Brazilian news outlets have reported a case of mad cow disease, more properly known as bovine spongiform encephalitis (BSE). The disease was confirmed in the state of Para, according to a statement by Brazil Minister for Agriculture Carlos Favaro.
According to the ministry's report, the animal was a 9-year-old male in a herd of 160 head. The property has been inspected, with movement into and out of the property halted. Samples from the sick animal have been sent to the World Health Organization for Animal Health lab. This lab, based in Canada, will report on whether this is a classic form of BSE, or some atypical variation. The atypical form is more common in older animals and considered lower risk.
Favaro said in a statement: "All measures are being adopted immediately at each stage of the investigation, and the matter is being treated with total transparency to guarantee Brazilian and global consumers the recognized quality of our meat."
Last year, according to data from Brazil's Ministry of Economy, the country's exports of beef (fresh/chilled/frozen) set a record at 2 million metric tons (mmt), a 17% increase year over year. Chinese demand was responsible for 62% of the volume traded. The value of this totaled $11.8 billion (USD), up 48% year over year.
News of the BSE confirmation led to reports that Brazil's beef exports to China will be halted beginning March 2, 2023. This is a major economic blow to the country, as China is currently the largest export destination for Brazil's beef exports. This is not the first time a case of BSE has halted exports from Brazil to China. In 2021, two confirmed cases halted exports, each lasting around three months.
DTN Contributing Analyst Robin Schmahl noted the BSE case, and said the news led to what he called a "knee-jerk reaction" by the market. He said confirmation would mean more demand for U.S. beef, where supplies are already historically tight. That means a strong potential for higher cash, with boxed beef up on the news $4.31 for choice and $2.79 for select.

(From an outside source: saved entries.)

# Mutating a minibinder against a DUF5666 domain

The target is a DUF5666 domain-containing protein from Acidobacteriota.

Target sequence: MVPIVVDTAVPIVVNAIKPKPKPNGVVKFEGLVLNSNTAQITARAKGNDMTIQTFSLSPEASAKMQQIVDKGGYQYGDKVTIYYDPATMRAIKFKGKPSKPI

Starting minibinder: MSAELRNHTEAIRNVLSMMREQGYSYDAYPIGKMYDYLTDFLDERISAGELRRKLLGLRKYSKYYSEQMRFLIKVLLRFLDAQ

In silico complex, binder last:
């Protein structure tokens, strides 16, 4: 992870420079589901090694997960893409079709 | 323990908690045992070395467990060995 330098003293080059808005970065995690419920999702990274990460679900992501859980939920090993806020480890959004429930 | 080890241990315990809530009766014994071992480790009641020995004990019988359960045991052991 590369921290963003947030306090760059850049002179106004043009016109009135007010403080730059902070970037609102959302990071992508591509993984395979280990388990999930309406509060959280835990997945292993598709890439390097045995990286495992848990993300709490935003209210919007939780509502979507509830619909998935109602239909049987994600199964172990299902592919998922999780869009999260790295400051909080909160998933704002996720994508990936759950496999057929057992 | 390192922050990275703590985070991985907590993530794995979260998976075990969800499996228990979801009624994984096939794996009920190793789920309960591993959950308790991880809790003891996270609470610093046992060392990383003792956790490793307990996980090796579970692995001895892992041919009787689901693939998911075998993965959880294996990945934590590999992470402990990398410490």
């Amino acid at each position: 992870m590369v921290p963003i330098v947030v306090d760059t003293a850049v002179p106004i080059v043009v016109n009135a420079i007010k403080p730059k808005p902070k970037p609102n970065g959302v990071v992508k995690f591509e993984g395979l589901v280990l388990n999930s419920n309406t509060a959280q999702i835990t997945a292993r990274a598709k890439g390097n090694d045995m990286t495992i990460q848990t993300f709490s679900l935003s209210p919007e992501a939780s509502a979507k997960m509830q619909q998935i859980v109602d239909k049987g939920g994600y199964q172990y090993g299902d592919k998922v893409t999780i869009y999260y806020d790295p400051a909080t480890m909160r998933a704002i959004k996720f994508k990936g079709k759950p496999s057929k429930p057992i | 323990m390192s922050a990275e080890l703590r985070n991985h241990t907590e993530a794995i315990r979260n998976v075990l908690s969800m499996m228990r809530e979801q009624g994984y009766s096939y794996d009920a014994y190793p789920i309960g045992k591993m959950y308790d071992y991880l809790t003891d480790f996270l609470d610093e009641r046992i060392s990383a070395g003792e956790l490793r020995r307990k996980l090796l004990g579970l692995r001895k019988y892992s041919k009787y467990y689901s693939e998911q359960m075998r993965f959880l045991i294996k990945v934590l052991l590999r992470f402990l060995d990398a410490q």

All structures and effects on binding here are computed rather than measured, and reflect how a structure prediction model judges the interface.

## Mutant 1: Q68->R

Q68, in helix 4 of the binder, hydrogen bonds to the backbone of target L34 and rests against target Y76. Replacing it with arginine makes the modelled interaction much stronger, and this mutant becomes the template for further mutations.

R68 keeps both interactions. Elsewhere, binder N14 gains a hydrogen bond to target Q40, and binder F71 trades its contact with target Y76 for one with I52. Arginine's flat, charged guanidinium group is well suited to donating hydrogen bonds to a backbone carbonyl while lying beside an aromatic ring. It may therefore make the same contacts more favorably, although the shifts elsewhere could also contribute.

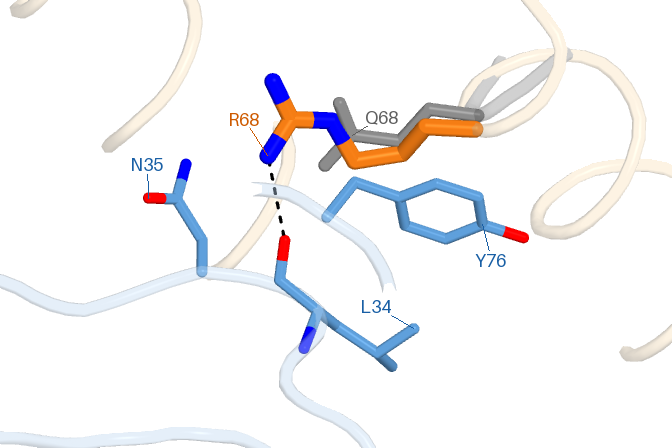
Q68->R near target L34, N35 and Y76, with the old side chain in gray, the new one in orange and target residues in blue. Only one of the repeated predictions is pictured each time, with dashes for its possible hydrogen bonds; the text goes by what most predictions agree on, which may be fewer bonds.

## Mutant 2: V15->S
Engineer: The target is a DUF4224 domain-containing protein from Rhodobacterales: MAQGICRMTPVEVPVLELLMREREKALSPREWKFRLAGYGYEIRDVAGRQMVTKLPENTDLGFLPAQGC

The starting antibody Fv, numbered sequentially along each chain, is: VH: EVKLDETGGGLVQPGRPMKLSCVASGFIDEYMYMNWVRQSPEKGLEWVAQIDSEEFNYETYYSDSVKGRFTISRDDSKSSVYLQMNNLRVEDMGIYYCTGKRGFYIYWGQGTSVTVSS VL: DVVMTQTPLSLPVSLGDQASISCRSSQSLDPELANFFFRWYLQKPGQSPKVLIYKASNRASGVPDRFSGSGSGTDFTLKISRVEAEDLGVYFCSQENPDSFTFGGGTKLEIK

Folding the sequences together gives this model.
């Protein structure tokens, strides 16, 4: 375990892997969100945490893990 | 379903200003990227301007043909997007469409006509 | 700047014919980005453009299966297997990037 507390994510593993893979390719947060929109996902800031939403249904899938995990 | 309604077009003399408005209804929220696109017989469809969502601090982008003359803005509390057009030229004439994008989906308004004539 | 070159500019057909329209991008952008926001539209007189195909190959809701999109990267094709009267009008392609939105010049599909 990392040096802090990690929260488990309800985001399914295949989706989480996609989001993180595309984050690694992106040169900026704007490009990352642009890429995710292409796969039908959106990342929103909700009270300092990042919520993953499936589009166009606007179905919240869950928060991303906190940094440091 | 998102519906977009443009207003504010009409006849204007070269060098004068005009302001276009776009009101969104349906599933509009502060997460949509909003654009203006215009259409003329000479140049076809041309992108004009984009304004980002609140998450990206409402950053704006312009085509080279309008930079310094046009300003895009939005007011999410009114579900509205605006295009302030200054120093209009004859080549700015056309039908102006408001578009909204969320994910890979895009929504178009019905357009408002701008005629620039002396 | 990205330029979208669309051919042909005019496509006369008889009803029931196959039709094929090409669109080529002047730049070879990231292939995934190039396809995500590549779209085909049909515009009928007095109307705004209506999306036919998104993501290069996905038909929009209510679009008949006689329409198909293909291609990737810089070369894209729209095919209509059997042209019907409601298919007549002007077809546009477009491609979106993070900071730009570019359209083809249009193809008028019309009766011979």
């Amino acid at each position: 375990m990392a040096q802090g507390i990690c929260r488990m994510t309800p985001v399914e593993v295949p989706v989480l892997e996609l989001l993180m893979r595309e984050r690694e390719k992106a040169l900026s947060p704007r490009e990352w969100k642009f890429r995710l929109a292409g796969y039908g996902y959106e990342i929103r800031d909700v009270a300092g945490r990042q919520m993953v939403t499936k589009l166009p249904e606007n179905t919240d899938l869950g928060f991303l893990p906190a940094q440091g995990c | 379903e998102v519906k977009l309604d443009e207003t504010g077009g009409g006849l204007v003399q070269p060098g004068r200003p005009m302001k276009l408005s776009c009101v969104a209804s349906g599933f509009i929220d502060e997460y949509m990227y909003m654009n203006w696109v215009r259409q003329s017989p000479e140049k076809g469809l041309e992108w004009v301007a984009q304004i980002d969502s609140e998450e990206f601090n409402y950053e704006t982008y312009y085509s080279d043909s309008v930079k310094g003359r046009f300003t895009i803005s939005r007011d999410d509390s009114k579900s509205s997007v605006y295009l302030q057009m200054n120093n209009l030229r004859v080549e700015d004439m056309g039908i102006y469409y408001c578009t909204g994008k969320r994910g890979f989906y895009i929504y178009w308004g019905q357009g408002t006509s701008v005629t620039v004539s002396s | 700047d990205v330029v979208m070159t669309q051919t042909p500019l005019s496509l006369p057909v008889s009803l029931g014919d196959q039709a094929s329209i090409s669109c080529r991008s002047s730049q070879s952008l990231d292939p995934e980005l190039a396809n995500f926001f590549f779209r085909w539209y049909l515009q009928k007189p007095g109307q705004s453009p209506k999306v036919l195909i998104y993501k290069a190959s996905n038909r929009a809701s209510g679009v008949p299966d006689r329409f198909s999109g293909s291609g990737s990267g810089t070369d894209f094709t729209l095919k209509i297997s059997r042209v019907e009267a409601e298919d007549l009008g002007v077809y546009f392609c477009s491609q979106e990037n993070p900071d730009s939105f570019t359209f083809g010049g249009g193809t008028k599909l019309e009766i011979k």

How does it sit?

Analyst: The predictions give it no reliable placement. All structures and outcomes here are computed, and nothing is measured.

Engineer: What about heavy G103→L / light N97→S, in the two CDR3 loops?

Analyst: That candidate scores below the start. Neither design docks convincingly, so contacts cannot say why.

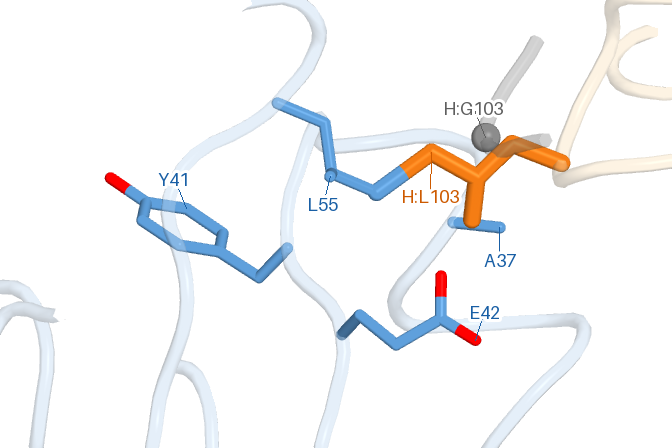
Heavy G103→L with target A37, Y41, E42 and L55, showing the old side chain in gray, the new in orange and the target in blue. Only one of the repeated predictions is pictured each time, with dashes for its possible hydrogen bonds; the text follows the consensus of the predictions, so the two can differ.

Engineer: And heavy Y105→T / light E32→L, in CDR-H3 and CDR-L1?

"There is no reason feedlots will not hold out for higher cash," stated Schmahl. "The general consensus is that the upcoming Cattle on Feed report will continue to show contraction of the cattle herd providing support."
CONCERNS RAISED EARLIER OVER FOOD SAFETY
Confirmation of BSE in Brazil closely follows reports in January that changes to a federal agency in charge of sanitary standards for Brazilian agricultural products were being publicly criticized by some at the Agriculture Ministry.
News outlet reported that, on Jan. 1, 2023, a ministry memo warned that the decree from President Luiz Inacio Lula da Silva reshuffling staff would undermine food inspection services, as well as work at federal labs in charge of vaccines, veterinary drugs and phytosanitary pesticides.